Na atual época da evolução cósmica o homem, de acordo com seu posicionamento no mundo, pode ver no cintilar das estrelas e no atuar das forças terrestres apenas a obra global dos seres divino espirituais com os quais está intimamente ligado.
Mas houve uma época cósmica em que esse cintilar e essas forças terrestres ainda eram uma manifestação espiritual imediata dos seres divino espirituais. Ai o homem, possuidor de uma consciência embotada, sentia os atuando em seu próprio ser.

Veio então uma outra época. 0 céu estrelado desprendeu se, como um ente corporal, do atuar divino espiritual. Nasceu aquilo que se pode chamar espírito do universo e corpo do universo. 0 espírito do universo é uma pluralidade de seres divino espirituais. Durante a época anterior, eles atuavam sobre a Terra a partir das estrelas onde eram localizados. Aquilo que refulgia nas amplidões, aquilo que, como forças, irradiava do centro da Terra era, na realidade, a inteligência e a vontade dos seres divino espirituais empenhados num trabalho criador tendo por objetivo a Terra e a humanidade.

Na época cósmica posterior   depois dos ciclos de Saturno e do Sol   a atuação da inteligência e da vontade dos seres divino espirituais tornou se cada vez mais interiorizada. Estavam presentes e atuantes dentro daquilo que se transformou em "corpo do universo", ou seja, a disposição harmônica das estrelas no espaço cósmico. Olhando em retrospectiva espiritual para esses fatos, podemos dizer: o corpo-espírito primordial dos seres criadores do mundo engendrou o espírito do universo e o corpo do universo. E o corpo do universo mostra, na disposição e nos movimentos das estrelas, como tinha sido outrora a atuação inteligente e volitiva dos deuses. Mas para o presente cósmico aquilo que era, outrora, inteligência e vontade divina livremente atuante nas estrelas, se transformou nestes em algo rígido e sujeito a leis.

0 que hoje está radiando dos mundos estrelados ao homem na Terra, não é a expressão imediata da vontade e da inteligência dos deuses, mas um signo não evoluído do que eles outrora eram nas estrelas. Na formação das estrelas no céu, que suscita nossa administração, podemos ver uma manifestação passada dos deuses, e não uma manifestação presente.

Todavia, o que "passou" no cintilar das estrelas, continua "presente" no mundo espiritual. E o homem vive com seu ser, neste espírito universal "presente".

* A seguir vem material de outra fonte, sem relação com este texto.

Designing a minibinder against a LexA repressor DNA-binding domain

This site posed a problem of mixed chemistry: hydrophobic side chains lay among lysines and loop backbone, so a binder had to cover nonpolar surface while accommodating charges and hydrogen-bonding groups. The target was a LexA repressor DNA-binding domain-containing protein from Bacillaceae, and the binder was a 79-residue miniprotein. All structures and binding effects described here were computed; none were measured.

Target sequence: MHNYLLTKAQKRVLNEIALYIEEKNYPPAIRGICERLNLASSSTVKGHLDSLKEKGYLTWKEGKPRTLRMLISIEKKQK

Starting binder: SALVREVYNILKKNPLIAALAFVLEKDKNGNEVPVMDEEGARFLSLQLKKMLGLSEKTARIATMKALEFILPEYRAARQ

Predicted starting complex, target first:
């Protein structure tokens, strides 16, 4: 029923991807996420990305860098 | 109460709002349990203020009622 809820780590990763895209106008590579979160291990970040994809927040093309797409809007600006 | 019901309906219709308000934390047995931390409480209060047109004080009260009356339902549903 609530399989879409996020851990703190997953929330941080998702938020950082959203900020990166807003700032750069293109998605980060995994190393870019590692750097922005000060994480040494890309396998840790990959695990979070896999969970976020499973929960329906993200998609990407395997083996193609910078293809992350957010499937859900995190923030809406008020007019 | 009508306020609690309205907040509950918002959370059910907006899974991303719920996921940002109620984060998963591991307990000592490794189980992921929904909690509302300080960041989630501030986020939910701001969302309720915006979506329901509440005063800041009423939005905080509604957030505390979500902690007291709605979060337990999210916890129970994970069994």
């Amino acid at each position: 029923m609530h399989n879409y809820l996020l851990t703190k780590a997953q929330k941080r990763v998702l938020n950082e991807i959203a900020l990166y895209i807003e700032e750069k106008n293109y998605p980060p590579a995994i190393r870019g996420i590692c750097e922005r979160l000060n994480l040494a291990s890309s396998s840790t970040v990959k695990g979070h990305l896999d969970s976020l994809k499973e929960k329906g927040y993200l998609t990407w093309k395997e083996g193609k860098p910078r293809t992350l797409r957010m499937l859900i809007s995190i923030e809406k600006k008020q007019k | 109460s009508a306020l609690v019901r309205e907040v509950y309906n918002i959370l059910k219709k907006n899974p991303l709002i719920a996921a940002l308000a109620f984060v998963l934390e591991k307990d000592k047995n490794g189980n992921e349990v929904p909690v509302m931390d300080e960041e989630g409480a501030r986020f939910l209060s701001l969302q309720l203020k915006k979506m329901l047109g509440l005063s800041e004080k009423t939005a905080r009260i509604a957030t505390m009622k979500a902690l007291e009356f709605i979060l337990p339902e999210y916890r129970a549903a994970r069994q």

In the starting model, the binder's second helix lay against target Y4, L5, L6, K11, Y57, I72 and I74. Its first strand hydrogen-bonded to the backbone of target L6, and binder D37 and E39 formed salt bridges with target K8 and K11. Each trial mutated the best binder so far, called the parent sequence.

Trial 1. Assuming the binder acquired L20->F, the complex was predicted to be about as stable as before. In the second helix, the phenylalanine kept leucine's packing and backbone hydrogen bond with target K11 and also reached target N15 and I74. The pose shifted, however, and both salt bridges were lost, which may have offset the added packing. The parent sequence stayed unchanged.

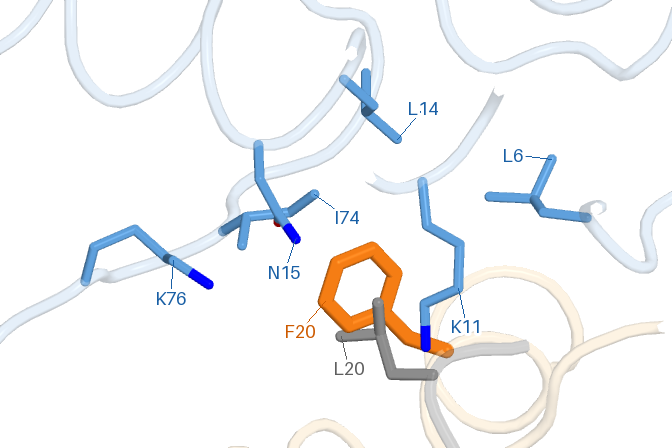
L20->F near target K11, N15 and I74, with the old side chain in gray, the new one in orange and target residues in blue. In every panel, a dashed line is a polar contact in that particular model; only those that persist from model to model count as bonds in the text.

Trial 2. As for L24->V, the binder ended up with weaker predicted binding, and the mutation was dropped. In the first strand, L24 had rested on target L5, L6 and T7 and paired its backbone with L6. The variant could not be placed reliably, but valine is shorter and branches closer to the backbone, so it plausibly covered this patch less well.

Na evolução do cosmo podemos olhar, em retrospectiva, para uma época antiga na qual o espírito e a corporalidade do universo atuavam como unidade. Podemos discernir uma época intermediária na qual vêm a ser uma dualidade. E devemos pensar no futuro, na terceira época quando o espírito cósmico voltará a incorporar a corporalidade universal em sua atuação.

Na época antiga, as constelações e órbitas das estrelas não podiam ser "calculadas" pois expressavam a livre inteligência e a livre vontade de seres divino espirituais. No futuro será novamente impossível calculá-las.

0 "cálculo" só tem significado para a época cósmica mediana.

Isso é válido para as constelações e órbitas das estrelas como para a atuação das forças que irradiam do centro da Terra em direção às amplidões cósmicas. Aí aquilo que atua "da profundeza", se torna "calculável".

Mas tudo tende da época mais antiga para a mediana, na qual se pode "calcular" o que se relaciona com espaço e tempo, e onde é necessário procurar "por trás" do "calculável", o divino espiritual, como manifestação da sua vontade e da sua inteligência.

Existem apenas na presente época intermediária as condições que permitem à humanidade progredir de uma consciência embotada a uma auto-consciência clara e livre, à própria inteligência e vontade livres.

Tinha que vir a época em que Copérnico e Kepler "calculavam" a corporalidade do mundo. Pois a auto-consciência humana tinha de tomar forma a partir das forças cósmicas relacionadas com o advento desse momento. Em tempos mais antigos foi elaborada a disposição para a auto-consciência; mais tarde, veio à época em que havia condições para "calcular" a amplidão do cosmo.

A "história" se desenrola na Terra. Ela nunca teria surgido se a amplidão cósmica não se tivesse transformado em constelações e órbitas "fixas". Temos na "evolução histórica" na Terra uma imagem   totalmente metamorfoseada   da "história celeste".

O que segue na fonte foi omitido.